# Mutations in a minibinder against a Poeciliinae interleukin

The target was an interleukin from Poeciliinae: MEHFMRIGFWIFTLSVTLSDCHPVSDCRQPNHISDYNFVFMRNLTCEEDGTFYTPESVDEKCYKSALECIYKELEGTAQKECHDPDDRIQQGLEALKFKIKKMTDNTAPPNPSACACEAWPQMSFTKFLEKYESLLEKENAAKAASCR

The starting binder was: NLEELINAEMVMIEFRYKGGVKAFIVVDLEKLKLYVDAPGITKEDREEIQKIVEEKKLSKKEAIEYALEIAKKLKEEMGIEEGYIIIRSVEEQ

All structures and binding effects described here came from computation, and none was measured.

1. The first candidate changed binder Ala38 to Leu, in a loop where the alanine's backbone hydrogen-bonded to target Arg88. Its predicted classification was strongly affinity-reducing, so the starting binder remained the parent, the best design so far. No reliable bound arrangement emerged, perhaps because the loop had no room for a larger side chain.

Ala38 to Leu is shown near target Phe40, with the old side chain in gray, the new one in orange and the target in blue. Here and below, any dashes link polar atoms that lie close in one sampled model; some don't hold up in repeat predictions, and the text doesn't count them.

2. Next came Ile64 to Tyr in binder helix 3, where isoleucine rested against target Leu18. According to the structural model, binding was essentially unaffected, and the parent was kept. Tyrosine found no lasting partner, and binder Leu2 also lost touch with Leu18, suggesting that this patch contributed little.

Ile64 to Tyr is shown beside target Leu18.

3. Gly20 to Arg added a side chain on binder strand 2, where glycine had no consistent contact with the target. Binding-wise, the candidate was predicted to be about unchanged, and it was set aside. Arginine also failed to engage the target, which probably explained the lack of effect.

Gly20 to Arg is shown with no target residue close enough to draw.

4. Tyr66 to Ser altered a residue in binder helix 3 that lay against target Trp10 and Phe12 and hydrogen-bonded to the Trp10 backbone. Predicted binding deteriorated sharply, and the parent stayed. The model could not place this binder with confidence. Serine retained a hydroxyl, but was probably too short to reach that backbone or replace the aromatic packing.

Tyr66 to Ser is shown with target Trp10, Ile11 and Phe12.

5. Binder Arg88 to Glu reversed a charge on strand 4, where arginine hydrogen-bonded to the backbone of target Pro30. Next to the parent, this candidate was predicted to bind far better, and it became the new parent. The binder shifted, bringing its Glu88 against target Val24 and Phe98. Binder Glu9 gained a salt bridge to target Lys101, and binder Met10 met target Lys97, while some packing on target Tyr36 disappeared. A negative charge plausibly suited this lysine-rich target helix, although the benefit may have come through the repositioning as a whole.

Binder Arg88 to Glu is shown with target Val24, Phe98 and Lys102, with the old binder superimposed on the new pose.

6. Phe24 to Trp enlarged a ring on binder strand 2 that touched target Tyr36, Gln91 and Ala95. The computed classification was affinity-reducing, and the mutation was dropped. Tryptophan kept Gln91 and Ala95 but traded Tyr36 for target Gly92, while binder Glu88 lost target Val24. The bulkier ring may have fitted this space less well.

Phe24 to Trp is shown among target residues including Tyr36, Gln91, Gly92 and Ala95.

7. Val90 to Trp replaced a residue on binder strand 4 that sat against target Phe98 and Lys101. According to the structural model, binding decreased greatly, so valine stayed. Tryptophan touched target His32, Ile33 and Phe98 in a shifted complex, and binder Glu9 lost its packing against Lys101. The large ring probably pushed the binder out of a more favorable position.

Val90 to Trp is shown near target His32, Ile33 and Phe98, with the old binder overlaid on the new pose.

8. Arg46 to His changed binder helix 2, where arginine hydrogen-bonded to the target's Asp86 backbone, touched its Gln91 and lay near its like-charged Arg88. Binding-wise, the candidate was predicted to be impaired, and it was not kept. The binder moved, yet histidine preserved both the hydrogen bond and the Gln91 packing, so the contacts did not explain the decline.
...
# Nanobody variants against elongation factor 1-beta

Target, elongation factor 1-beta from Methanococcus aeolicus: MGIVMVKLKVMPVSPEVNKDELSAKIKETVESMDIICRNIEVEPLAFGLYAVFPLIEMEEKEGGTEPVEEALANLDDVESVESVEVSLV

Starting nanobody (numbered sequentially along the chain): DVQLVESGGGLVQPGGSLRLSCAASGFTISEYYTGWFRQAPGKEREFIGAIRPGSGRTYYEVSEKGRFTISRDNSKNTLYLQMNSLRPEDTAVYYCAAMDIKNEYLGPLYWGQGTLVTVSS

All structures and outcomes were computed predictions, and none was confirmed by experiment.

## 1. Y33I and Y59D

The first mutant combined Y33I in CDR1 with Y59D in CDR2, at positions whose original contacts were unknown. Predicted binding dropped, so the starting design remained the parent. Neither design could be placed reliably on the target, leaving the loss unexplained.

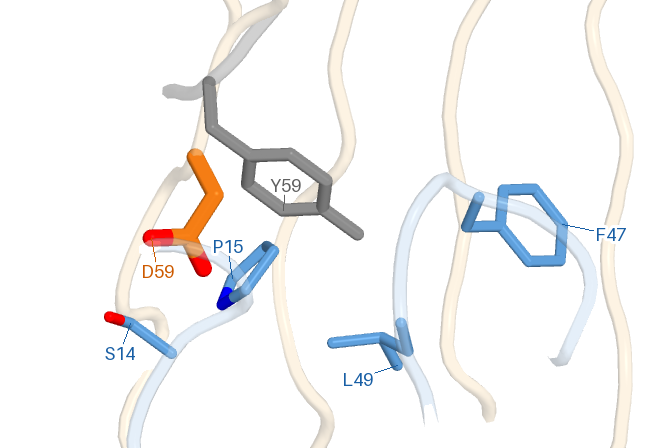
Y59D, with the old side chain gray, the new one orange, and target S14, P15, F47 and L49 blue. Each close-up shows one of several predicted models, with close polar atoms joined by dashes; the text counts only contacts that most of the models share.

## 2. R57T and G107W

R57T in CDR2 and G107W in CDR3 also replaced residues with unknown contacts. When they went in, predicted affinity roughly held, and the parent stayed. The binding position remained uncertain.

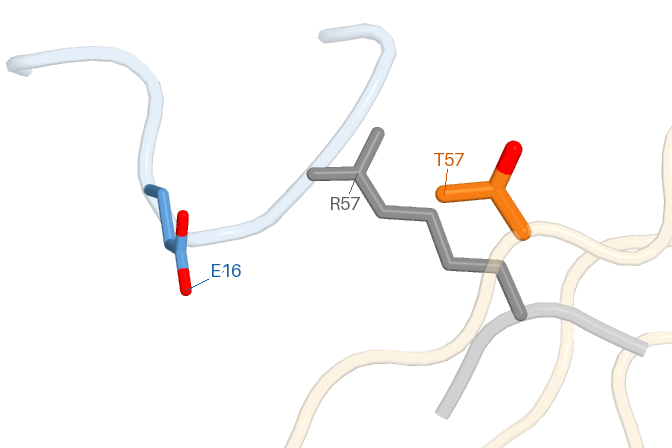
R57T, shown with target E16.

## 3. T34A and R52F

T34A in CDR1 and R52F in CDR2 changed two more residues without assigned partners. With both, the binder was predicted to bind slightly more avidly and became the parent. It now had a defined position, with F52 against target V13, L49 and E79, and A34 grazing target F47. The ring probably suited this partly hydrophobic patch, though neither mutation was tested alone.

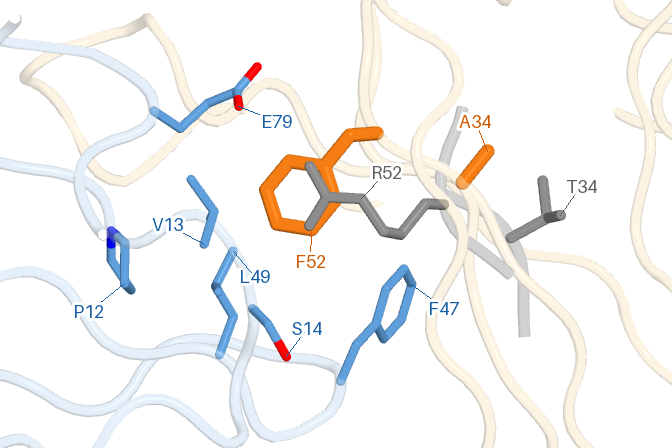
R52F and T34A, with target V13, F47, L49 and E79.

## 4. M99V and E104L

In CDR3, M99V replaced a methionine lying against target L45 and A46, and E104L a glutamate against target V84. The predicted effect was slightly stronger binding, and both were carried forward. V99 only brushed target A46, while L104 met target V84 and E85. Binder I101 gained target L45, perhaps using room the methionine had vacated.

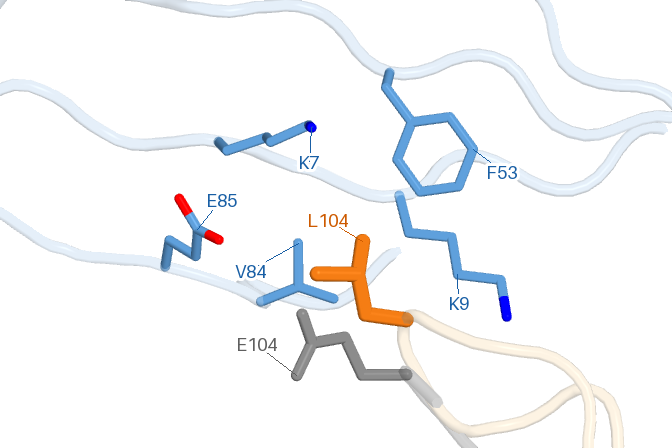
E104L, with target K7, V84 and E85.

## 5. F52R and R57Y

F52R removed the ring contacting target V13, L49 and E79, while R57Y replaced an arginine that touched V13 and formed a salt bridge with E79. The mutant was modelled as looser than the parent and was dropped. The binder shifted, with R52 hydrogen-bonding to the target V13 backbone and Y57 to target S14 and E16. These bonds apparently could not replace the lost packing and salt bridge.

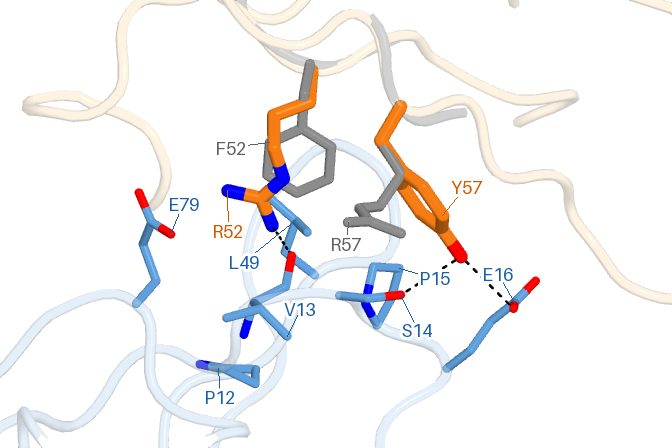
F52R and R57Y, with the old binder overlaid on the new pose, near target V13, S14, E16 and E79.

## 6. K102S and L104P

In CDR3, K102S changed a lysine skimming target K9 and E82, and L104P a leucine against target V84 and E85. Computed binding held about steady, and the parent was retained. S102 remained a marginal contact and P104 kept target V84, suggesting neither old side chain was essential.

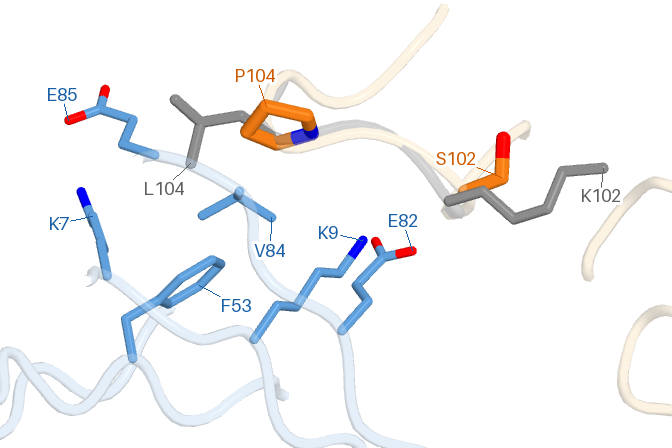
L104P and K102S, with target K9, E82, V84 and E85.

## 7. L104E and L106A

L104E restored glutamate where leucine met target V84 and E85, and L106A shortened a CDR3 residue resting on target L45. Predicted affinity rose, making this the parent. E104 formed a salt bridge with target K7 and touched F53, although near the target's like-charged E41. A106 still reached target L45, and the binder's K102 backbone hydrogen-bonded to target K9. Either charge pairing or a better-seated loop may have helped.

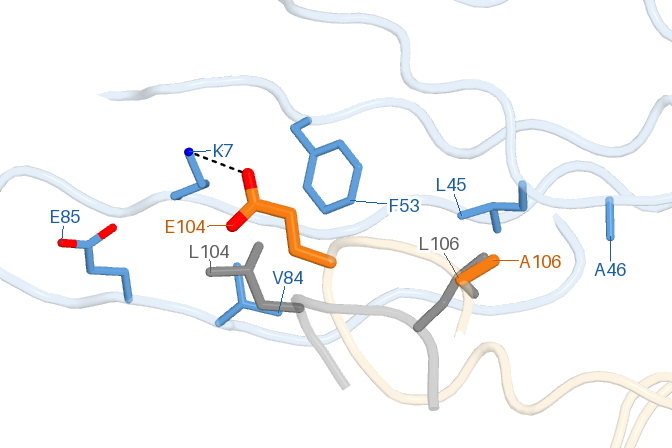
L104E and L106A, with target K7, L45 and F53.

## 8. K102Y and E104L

## Problem
If a line in the data holds the string "glutamate", copy that line.

## Answer space
In CDR3, M99V replaced a methionine lying against target L45 and A46, and E104L a glutamate against target V84. The predicted effect was slightly stronger binding, and both were carried forward. V99 only brushed target A46, while L104 met target V84 and E85. Binder I101 gained target L45, perhaps using room the methionine had vacated.
L104E restored glutamate where leucine met target V84 and E85, and L106A shortened a CDR3 residue resting on target L45. Predicted affinity rose, making this the parent. E104 formed a salt bridge with target K7 and touched F53, although near the target's like-charged E41. A106 still reached target L45, and the binder's K102 backbone hydrogen-bonded to target K9. Either charge pairing or a better-seated loop may have helped.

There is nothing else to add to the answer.